The next terrifying phase of the coronavirus recession


The economy is now moving sideways as business failures mount and the virus continues to maim and kill. New unemployment insurance claims, for example, peak at more than a million a week, more than double the highest rate reached during the Great Recession, indicating that more job losses are becoming permanent. After increasing when the government sent stimulus checks and increased unemployment insurance payments, consumer spending is still falling, down 10% from a year ago. Homebase, a human resources software provider, says the rebound has reached a “plateau” in terms of hours worked, share of employees working and number of open businesses.The next terrifying phase of the coronavirus recession is here: a damaged economy, a virus that is spreading faster than in March. The disease itself continues to wreak bloody and direct havoc on workers, with more than 60,000 Americans tested positive per day and tens of thousands suffering from prolonged illness. The statistical value of American lives already lost to the disease is around $ 675 billion. The current phase of the pandemic also takes a heavy secondary toll. States whose epidemics have not been alleviated have been forced to lock out or suspend their reopening, killing weak businesses and disrupting the labor market. Where the virus spreads, the economy stops.

It is not only due to government edicts. Some consumers rushed to bars and restaurants and resumed shopping and traveling. Young people, who tend to be less sick with coronavirus than the elderly, appear to be the cause of today’s pandemic. But millions of others make it clear that they are not risking their lives or the lives of other members of their community to go out. Avoiding the virus, more than stopping orders, seems to affect consumer behavior. Places without official lockdowns have experienced financial collapses similar to those that have them, and a study by economists at the University of Chicago found that declines in economic activity are closely linked to “fears of infection” and are “strongly influenced by the number of reported COVID deaths” in a given county.
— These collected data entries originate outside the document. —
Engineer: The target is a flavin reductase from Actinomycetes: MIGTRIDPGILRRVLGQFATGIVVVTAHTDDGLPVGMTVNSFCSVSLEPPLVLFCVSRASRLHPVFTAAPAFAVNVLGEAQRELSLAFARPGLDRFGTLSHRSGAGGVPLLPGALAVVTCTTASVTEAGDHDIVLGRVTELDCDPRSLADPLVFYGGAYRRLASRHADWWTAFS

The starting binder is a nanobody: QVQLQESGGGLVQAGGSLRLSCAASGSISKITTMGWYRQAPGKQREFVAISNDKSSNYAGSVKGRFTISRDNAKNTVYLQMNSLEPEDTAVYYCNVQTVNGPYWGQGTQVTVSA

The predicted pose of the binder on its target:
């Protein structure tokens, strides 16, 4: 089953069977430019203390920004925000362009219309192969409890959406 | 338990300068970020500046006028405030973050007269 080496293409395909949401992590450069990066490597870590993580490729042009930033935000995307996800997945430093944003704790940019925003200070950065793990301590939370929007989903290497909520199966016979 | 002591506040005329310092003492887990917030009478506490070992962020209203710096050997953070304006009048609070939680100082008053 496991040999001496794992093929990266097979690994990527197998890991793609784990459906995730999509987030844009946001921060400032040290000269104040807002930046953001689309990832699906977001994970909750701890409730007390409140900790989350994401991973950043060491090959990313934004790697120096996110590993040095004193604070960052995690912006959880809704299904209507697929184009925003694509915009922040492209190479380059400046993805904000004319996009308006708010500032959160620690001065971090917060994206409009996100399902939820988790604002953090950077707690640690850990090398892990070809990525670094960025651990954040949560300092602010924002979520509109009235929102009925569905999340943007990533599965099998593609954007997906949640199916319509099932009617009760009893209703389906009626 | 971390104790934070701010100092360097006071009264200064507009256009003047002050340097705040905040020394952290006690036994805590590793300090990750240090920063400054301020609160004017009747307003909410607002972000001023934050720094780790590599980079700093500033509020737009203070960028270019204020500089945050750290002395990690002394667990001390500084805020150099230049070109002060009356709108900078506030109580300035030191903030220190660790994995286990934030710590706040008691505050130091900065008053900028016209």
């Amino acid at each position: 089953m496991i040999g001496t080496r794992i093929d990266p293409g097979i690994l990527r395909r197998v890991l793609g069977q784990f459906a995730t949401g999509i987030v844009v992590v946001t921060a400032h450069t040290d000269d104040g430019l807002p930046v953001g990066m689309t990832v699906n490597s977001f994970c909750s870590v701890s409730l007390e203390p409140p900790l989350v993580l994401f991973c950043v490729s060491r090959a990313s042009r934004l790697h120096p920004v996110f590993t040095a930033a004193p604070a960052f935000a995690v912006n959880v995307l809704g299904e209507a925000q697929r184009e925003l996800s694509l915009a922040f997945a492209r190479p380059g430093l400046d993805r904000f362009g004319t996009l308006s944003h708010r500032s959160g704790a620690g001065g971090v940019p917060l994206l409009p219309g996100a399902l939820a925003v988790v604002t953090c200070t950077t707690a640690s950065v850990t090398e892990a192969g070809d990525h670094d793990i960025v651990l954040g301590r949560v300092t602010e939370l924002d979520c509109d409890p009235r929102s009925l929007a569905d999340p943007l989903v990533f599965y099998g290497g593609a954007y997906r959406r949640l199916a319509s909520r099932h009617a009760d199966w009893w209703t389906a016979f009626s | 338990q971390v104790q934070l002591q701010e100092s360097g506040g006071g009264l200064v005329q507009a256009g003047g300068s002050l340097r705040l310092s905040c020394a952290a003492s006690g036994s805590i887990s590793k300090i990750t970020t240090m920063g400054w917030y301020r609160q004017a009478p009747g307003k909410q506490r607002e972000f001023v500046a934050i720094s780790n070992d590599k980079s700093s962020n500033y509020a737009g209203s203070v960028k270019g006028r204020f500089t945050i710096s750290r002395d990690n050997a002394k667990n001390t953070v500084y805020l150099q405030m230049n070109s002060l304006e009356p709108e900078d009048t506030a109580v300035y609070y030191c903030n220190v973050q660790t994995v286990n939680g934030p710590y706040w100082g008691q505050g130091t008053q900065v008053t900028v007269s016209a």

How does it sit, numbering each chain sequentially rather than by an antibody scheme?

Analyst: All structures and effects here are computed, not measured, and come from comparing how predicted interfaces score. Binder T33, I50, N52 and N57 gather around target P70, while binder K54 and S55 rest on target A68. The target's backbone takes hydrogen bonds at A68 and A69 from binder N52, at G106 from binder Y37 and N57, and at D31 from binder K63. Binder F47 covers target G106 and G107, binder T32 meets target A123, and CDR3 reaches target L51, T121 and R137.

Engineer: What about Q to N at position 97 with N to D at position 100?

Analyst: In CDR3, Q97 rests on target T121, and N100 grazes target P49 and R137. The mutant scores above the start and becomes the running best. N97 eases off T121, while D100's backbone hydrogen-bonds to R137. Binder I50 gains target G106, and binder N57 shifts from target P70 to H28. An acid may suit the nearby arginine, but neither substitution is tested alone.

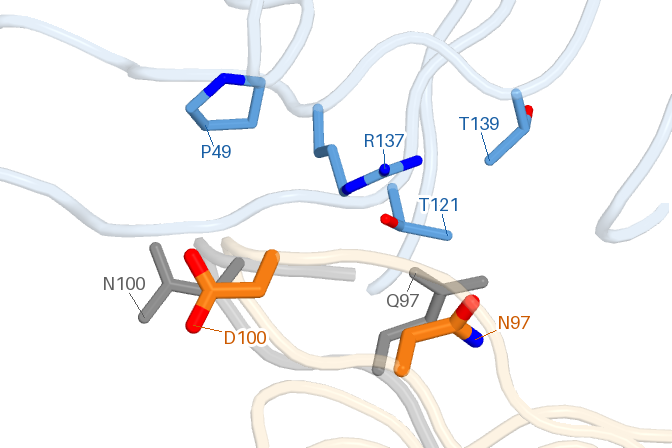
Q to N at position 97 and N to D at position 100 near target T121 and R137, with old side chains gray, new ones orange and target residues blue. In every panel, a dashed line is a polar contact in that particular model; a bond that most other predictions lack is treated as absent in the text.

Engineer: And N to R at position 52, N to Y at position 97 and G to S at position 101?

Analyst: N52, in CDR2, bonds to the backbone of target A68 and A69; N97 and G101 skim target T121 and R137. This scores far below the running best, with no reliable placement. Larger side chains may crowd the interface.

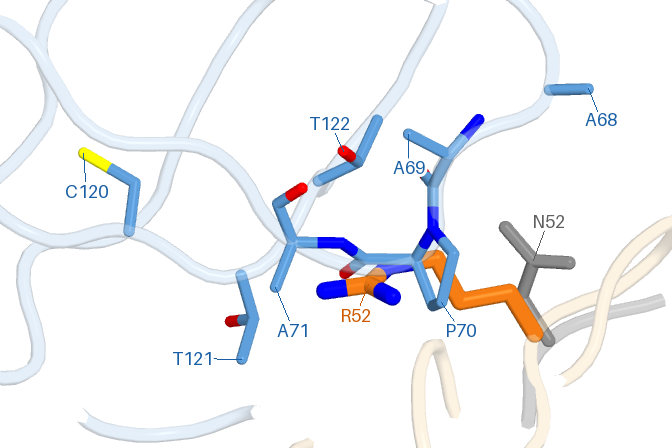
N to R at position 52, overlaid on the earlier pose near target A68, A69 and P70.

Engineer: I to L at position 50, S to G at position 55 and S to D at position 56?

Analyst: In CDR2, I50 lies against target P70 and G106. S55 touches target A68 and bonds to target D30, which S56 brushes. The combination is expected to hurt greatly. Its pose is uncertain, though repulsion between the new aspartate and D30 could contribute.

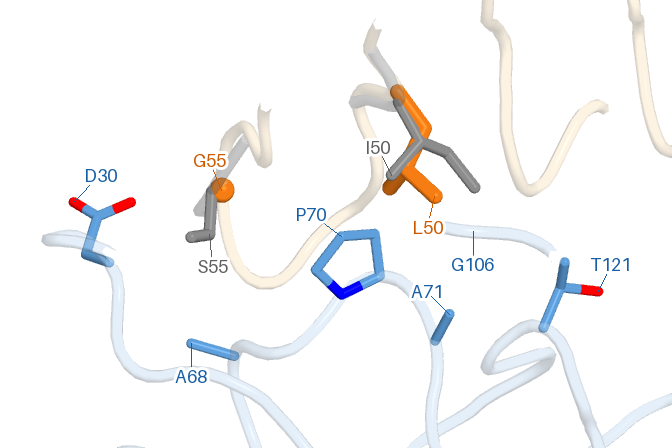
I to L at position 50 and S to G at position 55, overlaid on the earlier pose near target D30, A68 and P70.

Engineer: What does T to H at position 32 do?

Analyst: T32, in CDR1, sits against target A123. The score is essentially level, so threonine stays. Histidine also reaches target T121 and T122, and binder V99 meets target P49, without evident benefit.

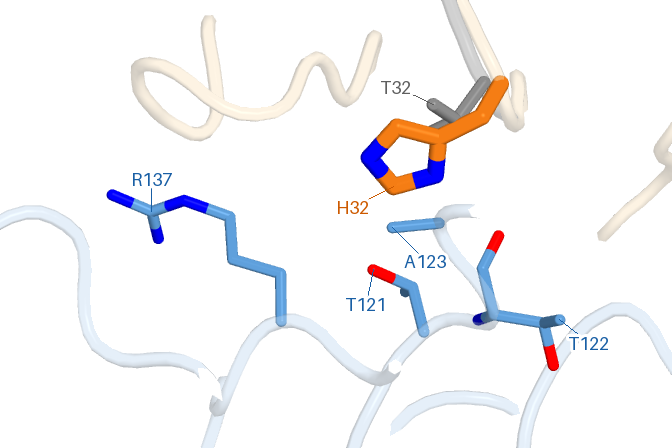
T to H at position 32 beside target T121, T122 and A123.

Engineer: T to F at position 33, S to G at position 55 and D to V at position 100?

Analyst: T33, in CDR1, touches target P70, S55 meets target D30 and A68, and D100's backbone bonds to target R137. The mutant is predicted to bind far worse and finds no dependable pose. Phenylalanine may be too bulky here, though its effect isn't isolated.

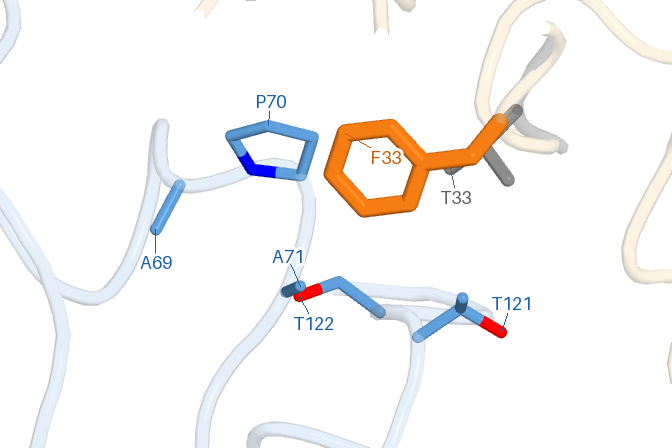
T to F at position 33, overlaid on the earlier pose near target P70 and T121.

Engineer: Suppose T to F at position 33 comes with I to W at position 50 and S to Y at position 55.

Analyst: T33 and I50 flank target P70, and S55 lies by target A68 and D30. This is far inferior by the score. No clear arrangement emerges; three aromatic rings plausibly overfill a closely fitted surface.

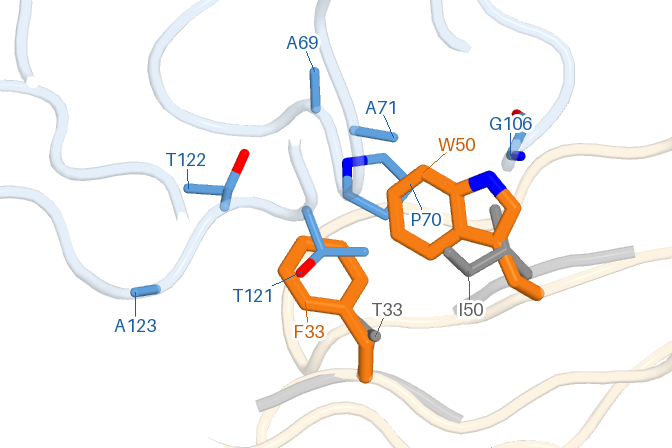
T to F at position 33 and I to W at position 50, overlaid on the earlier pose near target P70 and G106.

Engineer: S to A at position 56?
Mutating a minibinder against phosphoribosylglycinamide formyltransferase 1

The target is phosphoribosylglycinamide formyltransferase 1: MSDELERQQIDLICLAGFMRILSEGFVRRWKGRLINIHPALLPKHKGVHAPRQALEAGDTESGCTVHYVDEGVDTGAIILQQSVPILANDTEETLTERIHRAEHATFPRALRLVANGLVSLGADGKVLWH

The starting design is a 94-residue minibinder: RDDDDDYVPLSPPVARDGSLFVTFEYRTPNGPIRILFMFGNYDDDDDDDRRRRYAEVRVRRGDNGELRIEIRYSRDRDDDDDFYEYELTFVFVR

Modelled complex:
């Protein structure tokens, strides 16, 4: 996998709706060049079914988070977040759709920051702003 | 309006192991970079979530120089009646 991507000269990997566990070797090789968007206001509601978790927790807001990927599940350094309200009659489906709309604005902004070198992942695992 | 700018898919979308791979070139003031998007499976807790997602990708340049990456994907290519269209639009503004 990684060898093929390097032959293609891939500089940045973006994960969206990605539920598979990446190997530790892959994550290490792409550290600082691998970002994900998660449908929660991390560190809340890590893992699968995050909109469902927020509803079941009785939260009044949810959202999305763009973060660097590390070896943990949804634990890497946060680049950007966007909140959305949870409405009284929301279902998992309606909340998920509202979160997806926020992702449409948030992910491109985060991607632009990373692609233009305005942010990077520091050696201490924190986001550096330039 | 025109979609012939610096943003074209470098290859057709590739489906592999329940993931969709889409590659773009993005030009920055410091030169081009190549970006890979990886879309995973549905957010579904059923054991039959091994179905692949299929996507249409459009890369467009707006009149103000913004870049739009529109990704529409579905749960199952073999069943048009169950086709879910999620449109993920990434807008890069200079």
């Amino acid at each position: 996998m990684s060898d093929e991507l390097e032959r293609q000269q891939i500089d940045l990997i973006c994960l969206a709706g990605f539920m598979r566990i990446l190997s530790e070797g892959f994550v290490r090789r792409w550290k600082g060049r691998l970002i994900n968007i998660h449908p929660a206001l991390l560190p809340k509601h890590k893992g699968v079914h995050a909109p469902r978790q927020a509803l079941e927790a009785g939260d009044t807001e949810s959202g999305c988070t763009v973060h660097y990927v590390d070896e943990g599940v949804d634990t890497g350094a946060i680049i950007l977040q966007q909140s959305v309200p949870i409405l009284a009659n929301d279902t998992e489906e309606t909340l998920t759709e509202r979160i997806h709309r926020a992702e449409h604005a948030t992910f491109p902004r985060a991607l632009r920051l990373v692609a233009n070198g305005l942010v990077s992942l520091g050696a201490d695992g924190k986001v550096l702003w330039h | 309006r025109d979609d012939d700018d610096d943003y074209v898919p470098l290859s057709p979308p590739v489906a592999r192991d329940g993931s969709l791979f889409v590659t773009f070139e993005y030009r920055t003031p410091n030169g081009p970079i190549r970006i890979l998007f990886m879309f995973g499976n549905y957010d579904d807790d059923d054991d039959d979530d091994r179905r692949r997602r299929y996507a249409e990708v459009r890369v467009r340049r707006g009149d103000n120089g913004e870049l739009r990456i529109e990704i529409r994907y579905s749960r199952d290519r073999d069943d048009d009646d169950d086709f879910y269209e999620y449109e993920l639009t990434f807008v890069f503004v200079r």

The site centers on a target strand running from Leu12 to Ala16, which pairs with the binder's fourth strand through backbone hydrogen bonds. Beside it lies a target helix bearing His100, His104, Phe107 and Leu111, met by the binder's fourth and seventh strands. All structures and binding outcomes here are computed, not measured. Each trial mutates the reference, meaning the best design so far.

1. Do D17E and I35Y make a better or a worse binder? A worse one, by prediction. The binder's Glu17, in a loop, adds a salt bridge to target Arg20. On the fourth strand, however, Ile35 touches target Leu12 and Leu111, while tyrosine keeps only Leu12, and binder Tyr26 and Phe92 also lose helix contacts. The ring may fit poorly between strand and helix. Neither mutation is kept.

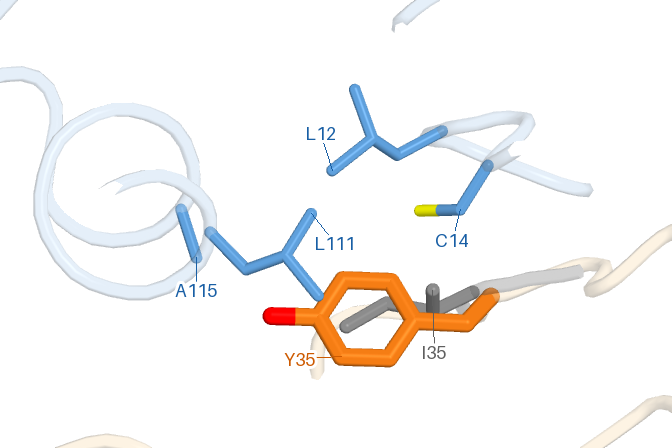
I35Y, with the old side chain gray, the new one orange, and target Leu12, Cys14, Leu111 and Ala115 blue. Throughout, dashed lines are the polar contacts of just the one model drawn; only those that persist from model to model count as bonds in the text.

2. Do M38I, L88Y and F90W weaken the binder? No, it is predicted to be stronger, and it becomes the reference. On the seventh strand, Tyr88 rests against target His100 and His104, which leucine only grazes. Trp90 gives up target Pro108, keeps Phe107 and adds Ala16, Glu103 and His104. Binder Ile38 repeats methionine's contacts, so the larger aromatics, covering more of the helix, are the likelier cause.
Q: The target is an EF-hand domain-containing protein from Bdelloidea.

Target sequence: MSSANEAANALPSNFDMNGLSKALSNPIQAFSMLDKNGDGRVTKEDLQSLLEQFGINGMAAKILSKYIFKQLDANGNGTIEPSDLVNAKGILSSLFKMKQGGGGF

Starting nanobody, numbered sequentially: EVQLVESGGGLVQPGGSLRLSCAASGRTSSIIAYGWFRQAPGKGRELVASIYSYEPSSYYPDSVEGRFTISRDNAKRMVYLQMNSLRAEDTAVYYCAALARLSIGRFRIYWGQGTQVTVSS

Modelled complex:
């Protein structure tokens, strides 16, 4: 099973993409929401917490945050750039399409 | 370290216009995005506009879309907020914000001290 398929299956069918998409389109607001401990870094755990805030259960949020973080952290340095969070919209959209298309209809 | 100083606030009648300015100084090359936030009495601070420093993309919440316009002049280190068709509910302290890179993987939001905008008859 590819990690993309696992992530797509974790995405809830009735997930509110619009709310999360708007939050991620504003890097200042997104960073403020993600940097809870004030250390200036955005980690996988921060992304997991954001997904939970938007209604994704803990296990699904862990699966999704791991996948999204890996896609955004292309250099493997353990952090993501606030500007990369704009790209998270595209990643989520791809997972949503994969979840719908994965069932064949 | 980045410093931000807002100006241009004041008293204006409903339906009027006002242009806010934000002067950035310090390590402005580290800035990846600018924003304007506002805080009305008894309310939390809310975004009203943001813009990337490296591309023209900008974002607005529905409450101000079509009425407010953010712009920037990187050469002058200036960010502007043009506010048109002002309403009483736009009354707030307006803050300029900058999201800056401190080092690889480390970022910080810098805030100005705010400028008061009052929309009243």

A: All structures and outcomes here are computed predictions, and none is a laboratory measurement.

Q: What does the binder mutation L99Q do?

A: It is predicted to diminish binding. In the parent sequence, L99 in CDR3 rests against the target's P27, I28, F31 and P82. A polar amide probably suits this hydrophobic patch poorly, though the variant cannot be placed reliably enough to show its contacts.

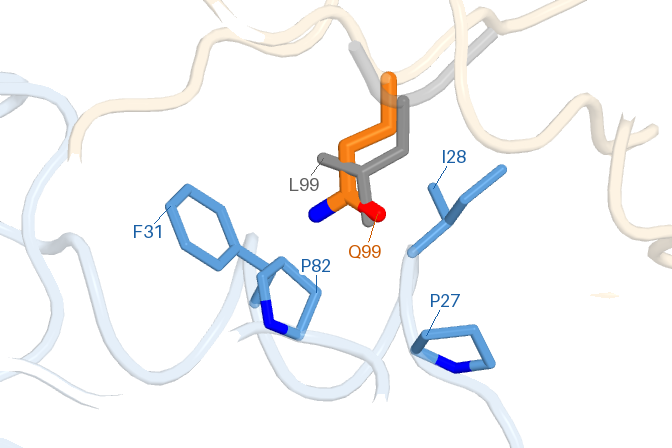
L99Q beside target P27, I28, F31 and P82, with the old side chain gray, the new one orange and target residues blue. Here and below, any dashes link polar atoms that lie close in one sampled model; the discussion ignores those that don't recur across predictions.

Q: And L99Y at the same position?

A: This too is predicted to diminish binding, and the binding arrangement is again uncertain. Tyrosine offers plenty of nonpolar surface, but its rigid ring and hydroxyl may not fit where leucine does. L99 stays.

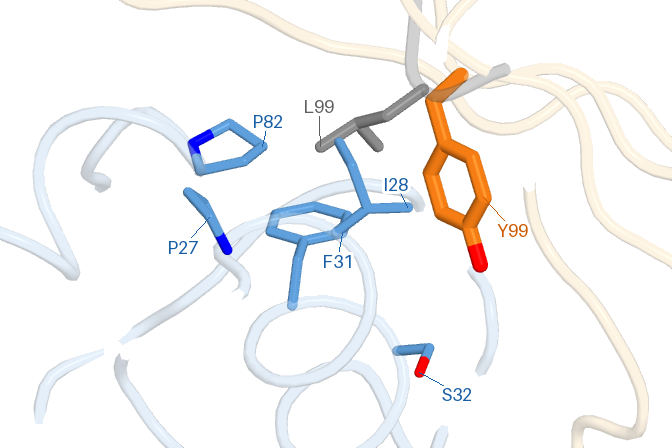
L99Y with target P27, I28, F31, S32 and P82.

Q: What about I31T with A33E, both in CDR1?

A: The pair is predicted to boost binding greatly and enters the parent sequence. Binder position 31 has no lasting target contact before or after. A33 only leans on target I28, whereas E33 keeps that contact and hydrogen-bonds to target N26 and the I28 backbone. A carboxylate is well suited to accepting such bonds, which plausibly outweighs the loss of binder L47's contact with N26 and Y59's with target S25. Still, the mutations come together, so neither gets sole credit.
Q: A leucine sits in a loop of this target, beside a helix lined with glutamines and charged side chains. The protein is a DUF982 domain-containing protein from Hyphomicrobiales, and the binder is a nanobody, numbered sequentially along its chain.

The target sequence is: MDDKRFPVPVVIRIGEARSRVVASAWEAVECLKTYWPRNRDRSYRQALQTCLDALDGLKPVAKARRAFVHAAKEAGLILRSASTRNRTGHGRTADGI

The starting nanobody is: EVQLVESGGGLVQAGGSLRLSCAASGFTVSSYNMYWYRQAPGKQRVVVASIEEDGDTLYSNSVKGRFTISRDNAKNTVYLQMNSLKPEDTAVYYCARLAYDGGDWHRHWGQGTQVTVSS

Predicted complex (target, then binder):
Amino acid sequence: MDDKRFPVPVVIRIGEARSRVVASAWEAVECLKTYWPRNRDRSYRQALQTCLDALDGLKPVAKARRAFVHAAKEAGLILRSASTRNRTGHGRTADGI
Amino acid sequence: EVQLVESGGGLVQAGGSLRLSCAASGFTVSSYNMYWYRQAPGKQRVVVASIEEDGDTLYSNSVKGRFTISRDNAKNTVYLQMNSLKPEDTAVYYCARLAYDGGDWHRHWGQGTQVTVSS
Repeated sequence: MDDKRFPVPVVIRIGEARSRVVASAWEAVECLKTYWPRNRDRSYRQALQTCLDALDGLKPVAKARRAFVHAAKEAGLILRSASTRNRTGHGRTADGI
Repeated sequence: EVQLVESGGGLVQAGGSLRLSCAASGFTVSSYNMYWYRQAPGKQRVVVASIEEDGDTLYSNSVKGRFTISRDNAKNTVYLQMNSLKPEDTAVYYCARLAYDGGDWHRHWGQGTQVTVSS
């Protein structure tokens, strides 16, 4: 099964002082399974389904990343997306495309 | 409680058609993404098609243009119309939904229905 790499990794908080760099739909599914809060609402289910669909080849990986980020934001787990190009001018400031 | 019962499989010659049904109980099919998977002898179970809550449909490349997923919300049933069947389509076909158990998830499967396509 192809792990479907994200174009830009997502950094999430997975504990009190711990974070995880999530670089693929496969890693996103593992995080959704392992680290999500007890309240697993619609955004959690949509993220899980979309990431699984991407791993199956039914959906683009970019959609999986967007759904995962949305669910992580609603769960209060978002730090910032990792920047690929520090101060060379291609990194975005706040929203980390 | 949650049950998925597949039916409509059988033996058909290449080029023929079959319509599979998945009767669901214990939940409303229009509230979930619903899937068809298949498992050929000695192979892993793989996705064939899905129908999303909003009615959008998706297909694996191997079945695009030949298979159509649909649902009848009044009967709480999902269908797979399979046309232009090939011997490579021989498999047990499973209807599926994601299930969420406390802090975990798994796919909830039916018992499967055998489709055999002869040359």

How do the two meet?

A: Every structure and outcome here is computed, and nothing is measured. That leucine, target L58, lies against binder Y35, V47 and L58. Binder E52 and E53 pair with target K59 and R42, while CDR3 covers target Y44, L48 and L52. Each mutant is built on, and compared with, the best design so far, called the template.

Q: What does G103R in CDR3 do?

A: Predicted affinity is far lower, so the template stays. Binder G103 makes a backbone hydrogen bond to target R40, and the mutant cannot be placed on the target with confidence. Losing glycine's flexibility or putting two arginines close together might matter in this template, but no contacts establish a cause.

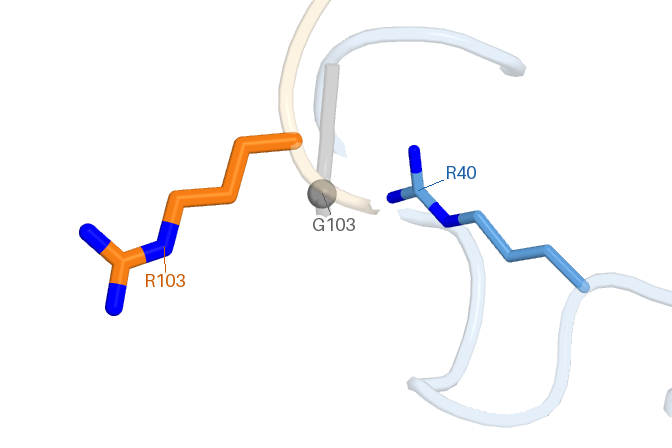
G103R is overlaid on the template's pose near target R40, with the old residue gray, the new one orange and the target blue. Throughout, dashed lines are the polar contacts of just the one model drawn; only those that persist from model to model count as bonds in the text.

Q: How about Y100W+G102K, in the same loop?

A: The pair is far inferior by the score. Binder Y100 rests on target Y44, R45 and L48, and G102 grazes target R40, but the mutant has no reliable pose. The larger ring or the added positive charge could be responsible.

In other respects, the spread of COVID-19 prevents Americans from returning to work. The perception of public transit as dangerous, for example, makes it costly and difficult for commuters to access jobs. Schools and daycares are struggling to figure out how to reopen safely, which means that millions of parents are faced with juggling work and child care. It is a disaster. “The persistent uncertainty about resuming education in person is not the result of embezzlement, but a total impractical,” said former head of the Department of Homeland Security, Juliette Kayyem, in Atlantic. “Four months of home care orders have shown that if schools are not available, a city cannot function, a community cannot function, a nation cannot protect itself.”